(Stored data)
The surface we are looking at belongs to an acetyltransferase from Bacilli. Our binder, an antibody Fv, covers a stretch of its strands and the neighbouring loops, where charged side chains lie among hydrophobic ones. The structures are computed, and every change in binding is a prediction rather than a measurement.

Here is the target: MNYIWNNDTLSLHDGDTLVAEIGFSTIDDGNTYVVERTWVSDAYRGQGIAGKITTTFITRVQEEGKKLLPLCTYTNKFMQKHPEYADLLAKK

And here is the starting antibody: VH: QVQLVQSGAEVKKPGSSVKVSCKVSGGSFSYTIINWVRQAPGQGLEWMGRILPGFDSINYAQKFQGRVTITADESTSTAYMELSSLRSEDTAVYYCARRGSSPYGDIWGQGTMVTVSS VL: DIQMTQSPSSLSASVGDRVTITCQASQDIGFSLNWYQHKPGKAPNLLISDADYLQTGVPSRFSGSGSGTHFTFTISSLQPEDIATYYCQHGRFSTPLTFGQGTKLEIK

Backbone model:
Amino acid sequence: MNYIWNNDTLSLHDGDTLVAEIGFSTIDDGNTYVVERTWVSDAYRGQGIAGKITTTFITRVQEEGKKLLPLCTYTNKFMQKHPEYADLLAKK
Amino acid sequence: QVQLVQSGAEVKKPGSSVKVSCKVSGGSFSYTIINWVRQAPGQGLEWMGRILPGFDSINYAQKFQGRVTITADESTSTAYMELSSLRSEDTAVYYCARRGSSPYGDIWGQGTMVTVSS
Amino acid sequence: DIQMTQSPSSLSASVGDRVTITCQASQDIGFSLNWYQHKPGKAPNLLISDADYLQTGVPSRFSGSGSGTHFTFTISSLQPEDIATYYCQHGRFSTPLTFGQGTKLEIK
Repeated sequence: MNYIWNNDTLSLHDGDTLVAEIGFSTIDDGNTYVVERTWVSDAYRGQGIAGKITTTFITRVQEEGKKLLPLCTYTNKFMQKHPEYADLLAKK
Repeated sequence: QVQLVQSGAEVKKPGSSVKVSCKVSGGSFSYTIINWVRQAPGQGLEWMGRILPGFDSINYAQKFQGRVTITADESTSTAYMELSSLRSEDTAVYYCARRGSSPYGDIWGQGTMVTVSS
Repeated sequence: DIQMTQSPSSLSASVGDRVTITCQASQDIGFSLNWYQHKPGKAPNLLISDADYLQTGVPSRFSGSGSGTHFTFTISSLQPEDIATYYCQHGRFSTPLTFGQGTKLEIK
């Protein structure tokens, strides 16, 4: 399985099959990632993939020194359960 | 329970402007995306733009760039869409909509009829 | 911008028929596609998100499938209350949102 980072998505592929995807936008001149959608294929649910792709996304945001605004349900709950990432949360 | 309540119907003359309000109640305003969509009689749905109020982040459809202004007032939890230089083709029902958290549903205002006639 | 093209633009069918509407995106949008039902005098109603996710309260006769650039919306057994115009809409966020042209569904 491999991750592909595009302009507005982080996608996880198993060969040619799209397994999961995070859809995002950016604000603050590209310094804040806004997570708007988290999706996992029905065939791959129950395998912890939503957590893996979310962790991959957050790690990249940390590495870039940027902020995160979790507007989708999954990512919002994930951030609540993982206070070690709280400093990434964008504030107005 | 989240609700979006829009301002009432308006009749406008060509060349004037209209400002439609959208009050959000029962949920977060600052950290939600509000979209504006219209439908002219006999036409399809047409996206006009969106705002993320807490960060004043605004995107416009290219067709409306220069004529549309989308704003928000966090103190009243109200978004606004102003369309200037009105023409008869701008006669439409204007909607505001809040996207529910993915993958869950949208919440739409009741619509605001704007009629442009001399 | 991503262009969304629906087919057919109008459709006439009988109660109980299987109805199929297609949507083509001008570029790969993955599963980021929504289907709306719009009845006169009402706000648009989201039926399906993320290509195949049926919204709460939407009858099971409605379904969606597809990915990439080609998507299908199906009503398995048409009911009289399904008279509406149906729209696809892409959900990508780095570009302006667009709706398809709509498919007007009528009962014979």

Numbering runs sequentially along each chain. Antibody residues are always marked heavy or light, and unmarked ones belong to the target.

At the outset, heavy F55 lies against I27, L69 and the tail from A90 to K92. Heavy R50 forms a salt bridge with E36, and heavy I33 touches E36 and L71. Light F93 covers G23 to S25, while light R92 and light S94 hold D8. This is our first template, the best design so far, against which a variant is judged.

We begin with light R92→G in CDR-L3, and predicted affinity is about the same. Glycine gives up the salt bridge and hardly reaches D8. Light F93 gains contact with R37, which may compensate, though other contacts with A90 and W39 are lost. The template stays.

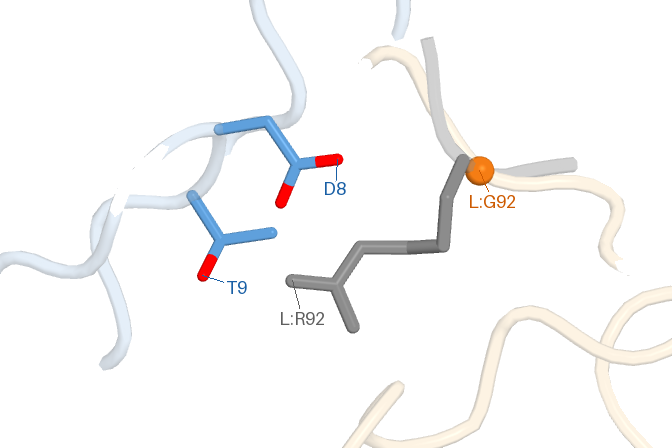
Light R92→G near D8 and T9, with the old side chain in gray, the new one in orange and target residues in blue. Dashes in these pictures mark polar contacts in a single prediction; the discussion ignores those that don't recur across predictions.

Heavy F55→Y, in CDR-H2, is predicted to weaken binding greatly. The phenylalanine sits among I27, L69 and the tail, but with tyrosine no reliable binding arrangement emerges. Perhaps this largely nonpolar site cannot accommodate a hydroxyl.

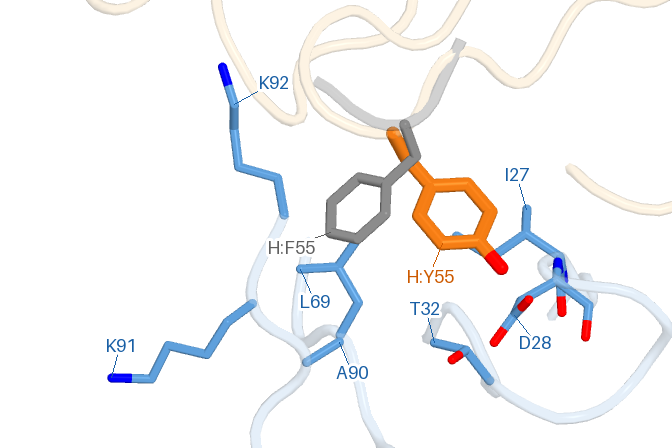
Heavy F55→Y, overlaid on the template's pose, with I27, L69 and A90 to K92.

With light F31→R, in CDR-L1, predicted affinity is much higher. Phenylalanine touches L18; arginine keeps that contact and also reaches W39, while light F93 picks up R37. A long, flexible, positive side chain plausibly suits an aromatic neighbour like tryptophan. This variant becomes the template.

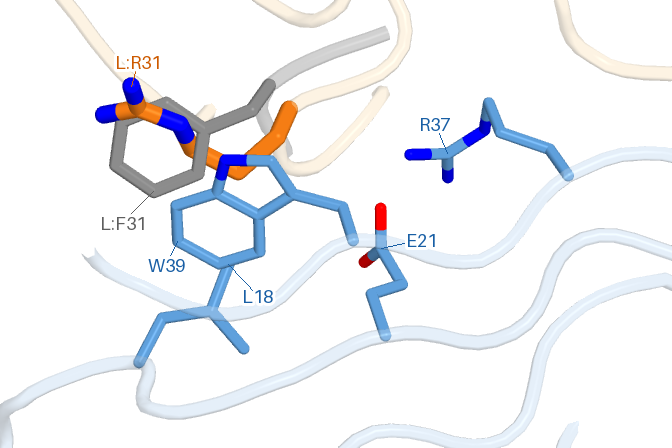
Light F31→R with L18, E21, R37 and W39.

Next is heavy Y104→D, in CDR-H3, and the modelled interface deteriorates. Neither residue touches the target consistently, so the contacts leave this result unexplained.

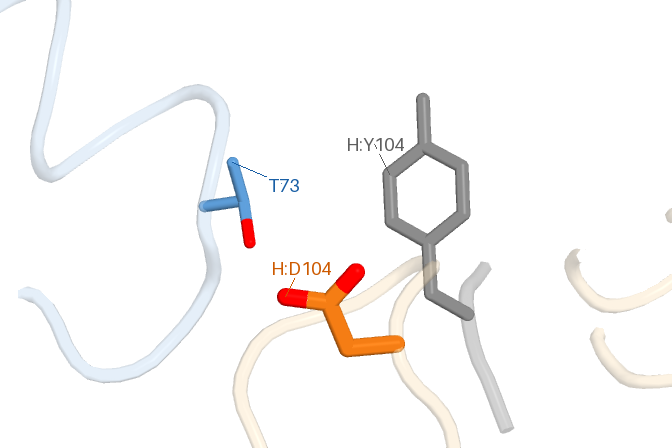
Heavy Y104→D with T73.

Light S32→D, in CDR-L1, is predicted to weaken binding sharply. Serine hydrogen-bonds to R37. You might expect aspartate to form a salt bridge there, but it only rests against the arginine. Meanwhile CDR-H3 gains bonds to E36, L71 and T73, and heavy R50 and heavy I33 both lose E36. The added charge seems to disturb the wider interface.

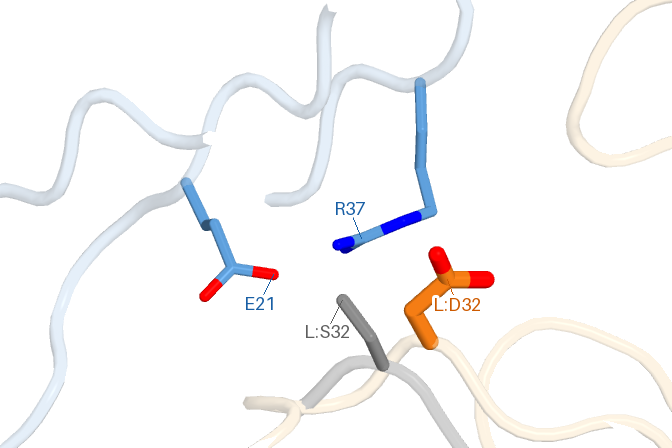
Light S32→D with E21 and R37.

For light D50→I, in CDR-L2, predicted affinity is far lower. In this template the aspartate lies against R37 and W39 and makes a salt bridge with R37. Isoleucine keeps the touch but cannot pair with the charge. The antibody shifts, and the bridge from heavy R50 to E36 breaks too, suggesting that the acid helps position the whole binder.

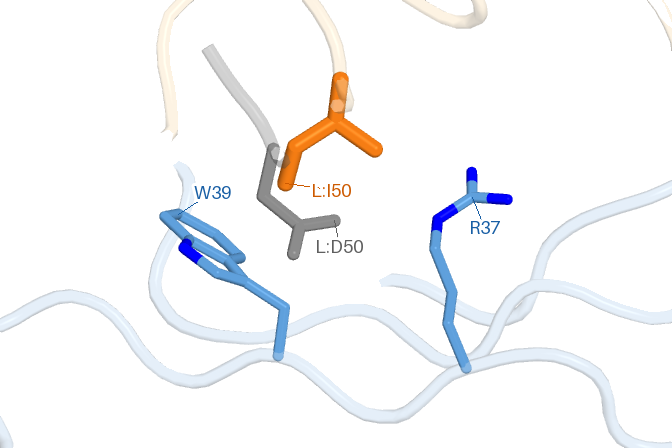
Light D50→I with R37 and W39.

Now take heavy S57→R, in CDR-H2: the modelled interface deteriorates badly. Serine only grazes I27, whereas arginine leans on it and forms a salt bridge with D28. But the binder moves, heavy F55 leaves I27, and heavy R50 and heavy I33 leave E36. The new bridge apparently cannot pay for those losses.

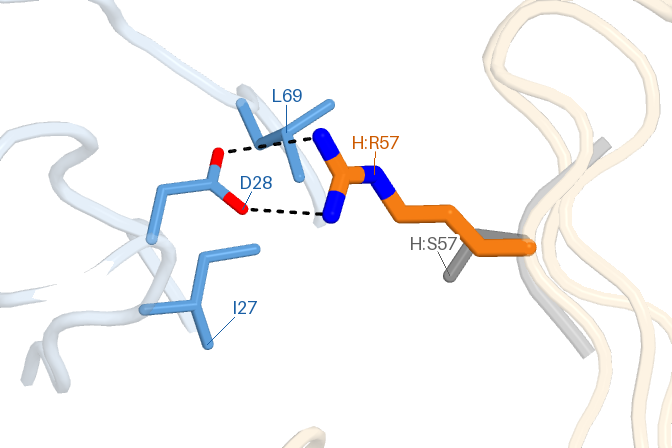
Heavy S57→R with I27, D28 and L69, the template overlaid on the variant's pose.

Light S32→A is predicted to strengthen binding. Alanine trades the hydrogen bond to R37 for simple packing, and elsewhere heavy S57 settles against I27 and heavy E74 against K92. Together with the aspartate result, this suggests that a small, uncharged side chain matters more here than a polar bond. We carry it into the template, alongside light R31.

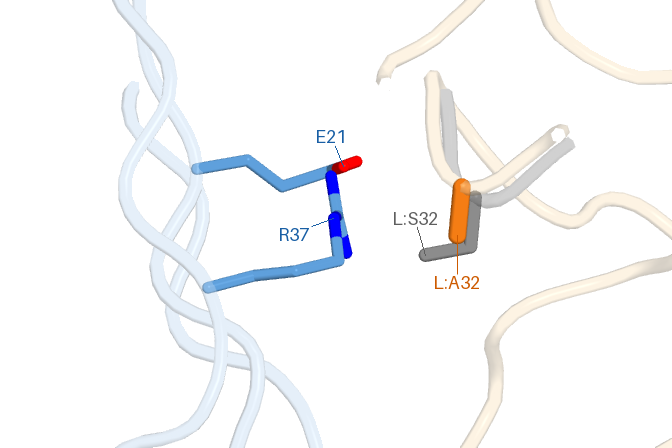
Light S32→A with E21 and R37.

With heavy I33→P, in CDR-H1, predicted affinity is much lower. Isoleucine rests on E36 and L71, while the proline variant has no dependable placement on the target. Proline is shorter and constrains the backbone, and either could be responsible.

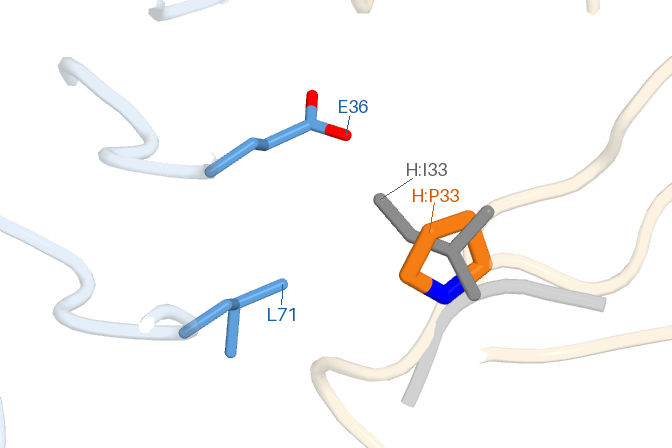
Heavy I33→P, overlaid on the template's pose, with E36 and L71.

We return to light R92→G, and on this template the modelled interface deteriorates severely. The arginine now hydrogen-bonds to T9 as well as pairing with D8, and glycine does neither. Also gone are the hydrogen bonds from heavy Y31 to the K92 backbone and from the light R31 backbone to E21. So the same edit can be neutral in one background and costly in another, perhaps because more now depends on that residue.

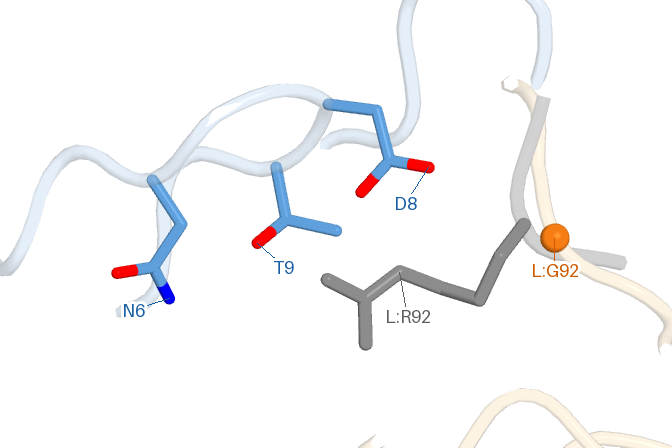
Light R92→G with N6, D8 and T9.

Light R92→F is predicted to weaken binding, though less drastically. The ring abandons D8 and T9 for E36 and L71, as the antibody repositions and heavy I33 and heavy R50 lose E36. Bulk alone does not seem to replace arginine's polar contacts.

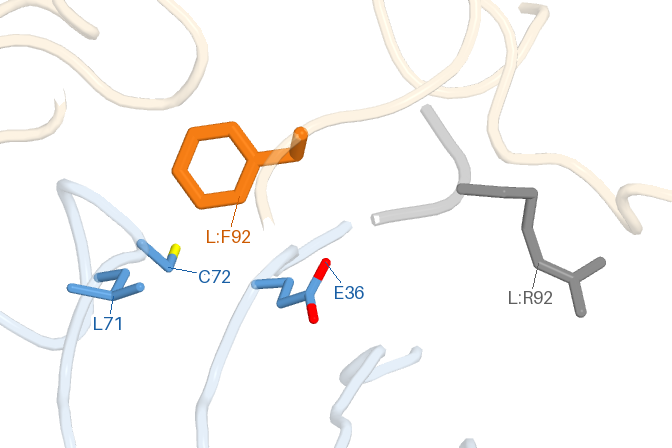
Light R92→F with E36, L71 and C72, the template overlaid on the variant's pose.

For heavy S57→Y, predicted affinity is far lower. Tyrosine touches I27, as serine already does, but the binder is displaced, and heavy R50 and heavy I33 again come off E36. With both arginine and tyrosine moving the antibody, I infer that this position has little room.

Work request: From the data above, gather every line that includes the word "tail".

Answer:
At the outset, heavy F55 lies against I27, L69 and the tail from A90 to K92. Heavy R50 forms a salt bridge with E36, and heavy I33 touches E36 and L71. Light F93 covers G23 to S25, while light R92 and light S94 hold D8. This is our first template, the best design so far, against which a variant is judged.
Heavy F55→Y, in CDR-H2, is predicted to weaken binding greatly. The phenylalanine sits among I27, L69 and the tail, but with tyrosine no reliable binding arrangement emerges. Perhaps this largely nonpolar site cannot accommodate a hydroxyl.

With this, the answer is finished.